Turtle shell-inspired exosuit with large output, model-based torque estimation, and load compensation

Abstract

Pneumatic soft actuators have emerged as a promising technology in wearable robotics. However, their insufficient output force, bulky size, or lack of precise force control usually limits their wearable applications. In this paper, we present a bio-inspired exosuit for elbow assistance that mimics the morphology and functionality of a turtle shell. Mathematical models are established to characterize the force output of the actuators and predict the output torque of the exosuit. Subsequently, a model-based feedback torque control is proposed to compensate for the carrying load.
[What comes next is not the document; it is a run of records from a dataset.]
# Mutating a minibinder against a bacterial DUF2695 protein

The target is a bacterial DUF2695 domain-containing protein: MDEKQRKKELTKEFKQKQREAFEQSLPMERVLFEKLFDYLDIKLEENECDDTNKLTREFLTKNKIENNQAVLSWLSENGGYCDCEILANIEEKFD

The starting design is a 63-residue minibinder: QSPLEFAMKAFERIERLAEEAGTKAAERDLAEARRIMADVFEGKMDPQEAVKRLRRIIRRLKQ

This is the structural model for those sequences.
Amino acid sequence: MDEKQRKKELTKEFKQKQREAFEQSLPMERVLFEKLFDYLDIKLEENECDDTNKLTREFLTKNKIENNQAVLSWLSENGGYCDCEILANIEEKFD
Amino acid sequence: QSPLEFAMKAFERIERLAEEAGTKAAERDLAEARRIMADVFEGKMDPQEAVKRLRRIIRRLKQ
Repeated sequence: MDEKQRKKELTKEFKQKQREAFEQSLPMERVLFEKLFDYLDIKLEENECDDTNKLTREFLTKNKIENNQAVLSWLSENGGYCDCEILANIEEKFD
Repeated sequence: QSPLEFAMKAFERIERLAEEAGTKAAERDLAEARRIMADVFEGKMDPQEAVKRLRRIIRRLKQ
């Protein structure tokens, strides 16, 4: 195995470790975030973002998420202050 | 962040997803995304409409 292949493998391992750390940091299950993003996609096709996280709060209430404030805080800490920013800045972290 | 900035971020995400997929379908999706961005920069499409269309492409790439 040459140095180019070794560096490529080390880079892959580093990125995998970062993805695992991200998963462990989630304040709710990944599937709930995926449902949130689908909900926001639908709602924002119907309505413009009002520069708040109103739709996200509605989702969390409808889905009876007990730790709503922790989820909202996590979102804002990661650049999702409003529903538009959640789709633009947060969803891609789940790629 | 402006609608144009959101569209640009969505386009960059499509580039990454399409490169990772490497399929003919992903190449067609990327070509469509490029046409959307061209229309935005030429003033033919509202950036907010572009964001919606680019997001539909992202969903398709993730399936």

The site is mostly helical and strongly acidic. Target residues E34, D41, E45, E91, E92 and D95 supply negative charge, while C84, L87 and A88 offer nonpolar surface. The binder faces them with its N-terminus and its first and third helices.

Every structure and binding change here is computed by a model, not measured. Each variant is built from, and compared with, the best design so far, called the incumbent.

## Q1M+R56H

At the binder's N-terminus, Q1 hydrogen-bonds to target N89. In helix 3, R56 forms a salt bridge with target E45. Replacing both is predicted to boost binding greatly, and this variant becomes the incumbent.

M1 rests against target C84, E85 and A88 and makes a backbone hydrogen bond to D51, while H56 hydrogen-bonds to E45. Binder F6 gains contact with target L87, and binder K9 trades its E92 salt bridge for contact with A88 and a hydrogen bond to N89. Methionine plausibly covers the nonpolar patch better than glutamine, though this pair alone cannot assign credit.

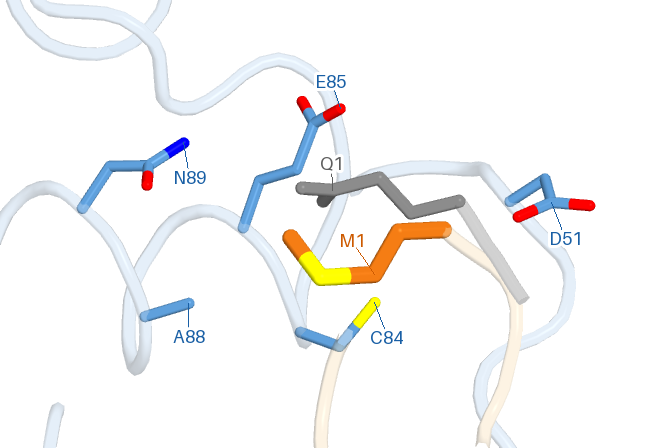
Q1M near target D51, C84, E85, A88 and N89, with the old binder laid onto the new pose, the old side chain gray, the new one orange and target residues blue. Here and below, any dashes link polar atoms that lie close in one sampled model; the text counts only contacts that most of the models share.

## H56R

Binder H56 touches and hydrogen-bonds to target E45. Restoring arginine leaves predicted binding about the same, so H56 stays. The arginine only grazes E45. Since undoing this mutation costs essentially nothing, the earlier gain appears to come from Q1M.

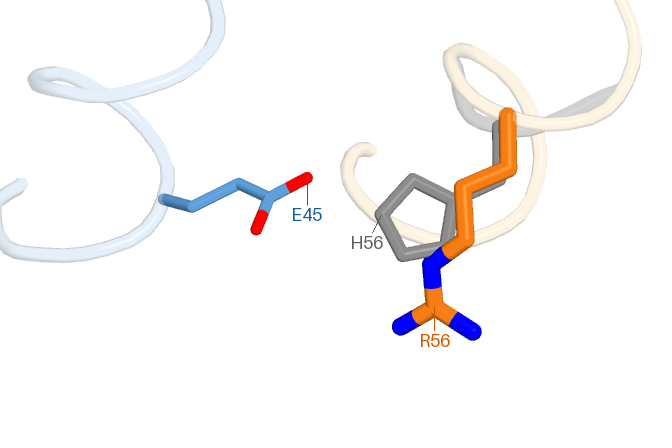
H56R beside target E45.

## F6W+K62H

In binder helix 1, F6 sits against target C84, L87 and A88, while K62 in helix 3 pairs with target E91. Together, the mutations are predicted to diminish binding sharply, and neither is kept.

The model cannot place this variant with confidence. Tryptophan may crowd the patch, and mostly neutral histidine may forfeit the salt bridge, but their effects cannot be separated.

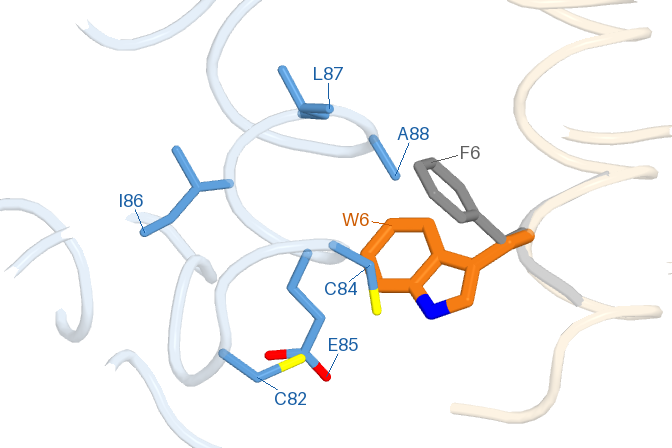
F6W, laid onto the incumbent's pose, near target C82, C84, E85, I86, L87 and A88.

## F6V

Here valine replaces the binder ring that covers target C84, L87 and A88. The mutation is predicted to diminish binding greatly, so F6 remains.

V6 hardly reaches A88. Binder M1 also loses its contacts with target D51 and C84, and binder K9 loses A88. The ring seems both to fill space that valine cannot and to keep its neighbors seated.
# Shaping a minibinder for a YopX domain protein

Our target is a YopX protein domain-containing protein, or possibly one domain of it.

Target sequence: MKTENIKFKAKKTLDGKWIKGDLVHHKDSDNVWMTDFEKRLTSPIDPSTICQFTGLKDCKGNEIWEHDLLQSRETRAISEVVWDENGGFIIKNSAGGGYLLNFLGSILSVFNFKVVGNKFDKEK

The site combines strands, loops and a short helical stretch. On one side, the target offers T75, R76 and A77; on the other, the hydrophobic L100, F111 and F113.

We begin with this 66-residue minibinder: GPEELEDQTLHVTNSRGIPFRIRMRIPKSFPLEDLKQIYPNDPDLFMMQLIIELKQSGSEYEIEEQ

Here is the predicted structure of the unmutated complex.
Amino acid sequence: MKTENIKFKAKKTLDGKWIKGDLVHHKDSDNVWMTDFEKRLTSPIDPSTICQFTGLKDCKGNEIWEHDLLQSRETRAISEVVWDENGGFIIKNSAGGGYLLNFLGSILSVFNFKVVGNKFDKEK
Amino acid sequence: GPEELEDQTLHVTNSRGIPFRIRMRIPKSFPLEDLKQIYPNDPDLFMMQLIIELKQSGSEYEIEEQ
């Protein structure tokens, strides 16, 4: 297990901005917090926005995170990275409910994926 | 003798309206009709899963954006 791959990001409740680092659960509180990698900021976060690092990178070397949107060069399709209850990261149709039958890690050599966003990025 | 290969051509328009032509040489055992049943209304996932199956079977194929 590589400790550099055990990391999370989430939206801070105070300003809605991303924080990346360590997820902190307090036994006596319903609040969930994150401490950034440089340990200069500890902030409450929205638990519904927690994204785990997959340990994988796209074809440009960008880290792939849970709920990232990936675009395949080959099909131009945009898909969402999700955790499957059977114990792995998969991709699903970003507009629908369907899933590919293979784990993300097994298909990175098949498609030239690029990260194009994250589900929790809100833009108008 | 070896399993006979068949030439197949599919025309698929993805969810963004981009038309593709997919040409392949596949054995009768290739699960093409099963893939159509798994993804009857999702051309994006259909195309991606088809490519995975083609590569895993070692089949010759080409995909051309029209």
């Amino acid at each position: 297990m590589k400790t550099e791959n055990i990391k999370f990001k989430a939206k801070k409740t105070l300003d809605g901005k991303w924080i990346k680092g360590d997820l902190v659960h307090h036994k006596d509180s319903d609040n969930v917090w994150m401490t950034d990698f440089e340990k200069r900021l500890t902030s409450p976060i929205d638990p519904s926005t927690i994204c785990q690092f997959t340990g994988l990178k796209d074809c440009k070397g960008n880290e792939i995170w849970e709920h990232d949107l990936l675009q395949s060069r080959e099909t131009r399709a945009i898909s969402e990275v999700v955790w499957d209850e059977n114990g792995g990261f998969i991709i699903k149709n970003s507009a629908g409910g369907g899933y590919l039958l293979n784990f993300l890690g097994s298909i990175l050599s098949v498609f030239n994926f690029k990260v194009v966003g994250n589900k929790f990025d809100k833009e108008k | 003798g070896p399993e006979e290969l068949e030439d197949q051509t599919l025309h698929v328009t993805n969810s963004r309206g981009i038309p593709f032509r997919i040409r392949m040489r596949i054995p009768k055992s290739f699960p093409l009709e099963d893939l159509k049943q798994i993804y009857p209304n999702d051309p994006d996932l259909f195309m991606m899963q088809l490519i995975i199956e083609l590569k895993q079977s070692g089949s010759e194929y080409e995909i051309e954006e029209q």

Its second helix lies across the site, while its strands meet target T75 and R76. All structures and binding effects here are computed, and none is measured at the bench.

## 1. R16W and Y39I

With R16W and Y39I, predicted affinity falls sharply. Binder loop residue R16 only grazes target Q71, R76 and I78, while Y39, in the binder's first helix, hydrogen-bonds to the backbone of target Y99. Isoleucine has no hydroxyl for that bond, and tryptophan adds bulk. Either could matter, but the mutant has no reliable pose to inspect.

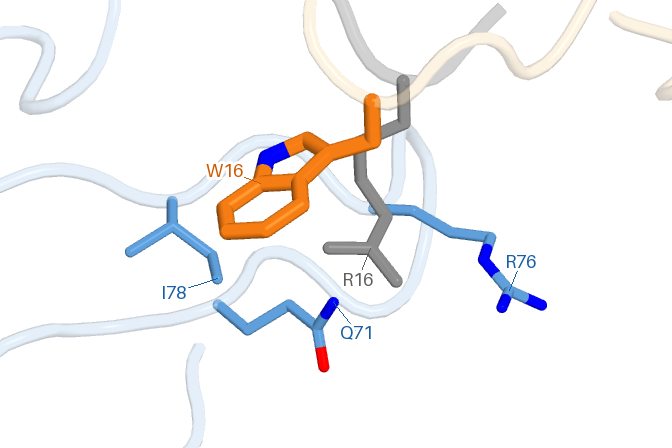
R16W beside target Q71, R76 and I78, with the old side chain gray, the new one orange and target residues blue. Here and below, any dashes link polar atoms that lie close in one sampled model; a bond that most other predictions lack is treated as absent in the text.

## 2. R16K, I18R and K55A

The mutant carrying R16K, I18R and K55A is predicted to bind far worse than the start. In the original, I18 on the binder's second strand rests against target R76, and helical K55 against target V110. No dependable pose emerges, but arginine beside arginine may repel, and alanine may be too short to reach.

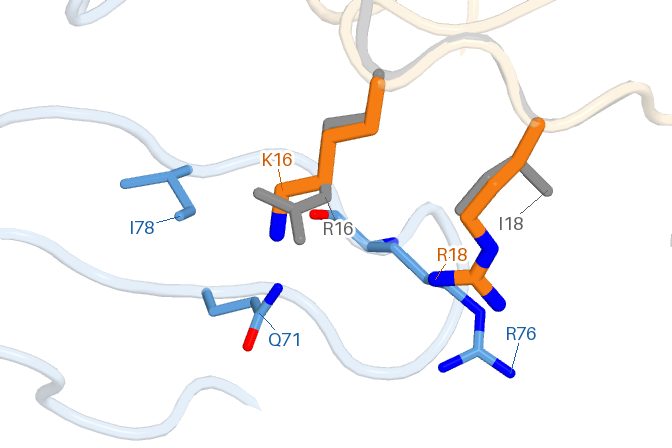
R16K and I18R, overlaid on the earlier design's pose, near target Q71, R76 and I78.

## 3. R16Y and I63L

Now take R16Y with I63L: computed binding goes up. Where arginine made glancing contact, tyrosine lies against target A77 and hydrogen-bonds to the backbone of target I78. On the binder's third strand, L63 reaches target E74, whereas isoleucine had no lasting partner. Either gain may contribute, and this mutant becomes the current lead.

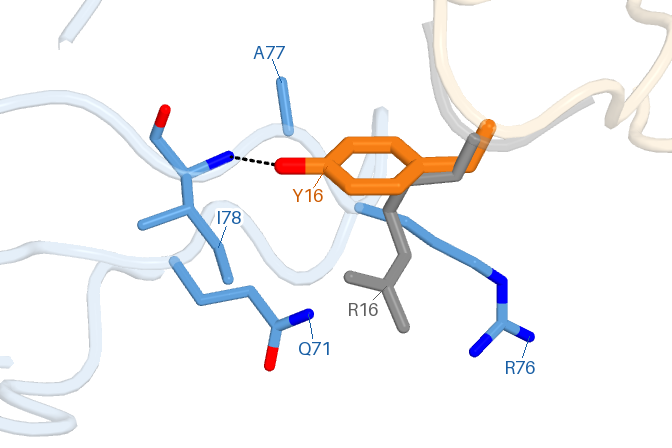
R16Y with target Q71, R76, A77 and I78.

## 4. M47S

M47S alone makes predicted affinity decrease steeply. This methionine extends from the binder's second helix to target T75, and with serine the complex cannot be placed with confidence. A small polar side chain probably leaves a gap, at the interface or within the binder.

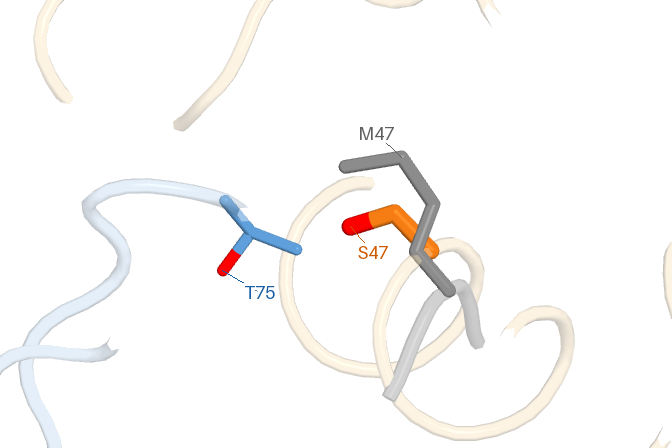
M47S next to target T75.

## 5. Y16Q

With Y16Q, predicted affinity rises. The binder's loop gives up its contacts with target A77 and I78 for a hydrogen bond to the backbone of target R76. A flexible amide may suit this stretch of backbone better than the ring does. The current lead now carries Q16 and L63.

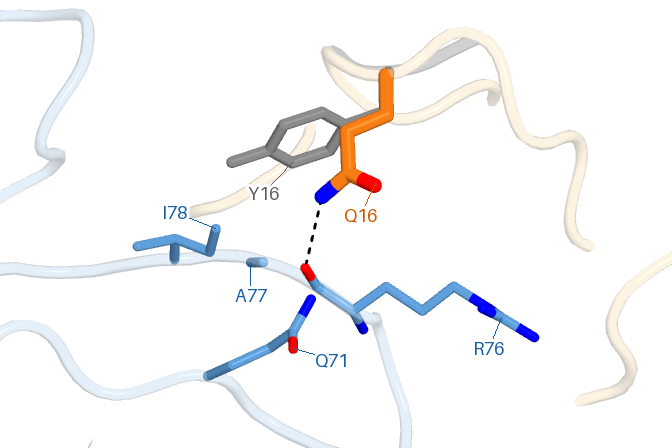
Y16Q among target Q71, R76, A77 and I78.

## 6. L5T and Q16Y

Experimental validation is conducted to verify force-extension characteristics and the exosuit's output assistive torque. The experiment validates the effectiveness of the load compensation control. Electromyographic (EMG) measurements of upper limb muscles are analyzed in elbow assistance tests by human subjects. The proposed exosuit generates a maximum output torque of 82 Nm under 250 kPa air supply. The closed-loop torque control achieves constant load compensation with a root mean square error (RMSE) of 0.77 N. The EMG results indicate a 38.4% average reduction of muscle activation under a 2.5 kg weight lifting. The turtle shell-inspired exosuit design is verified in terms of large output torque, high compactness, and accurate model. The new exosuit demonstrates a promising potential for industrial and medical applications.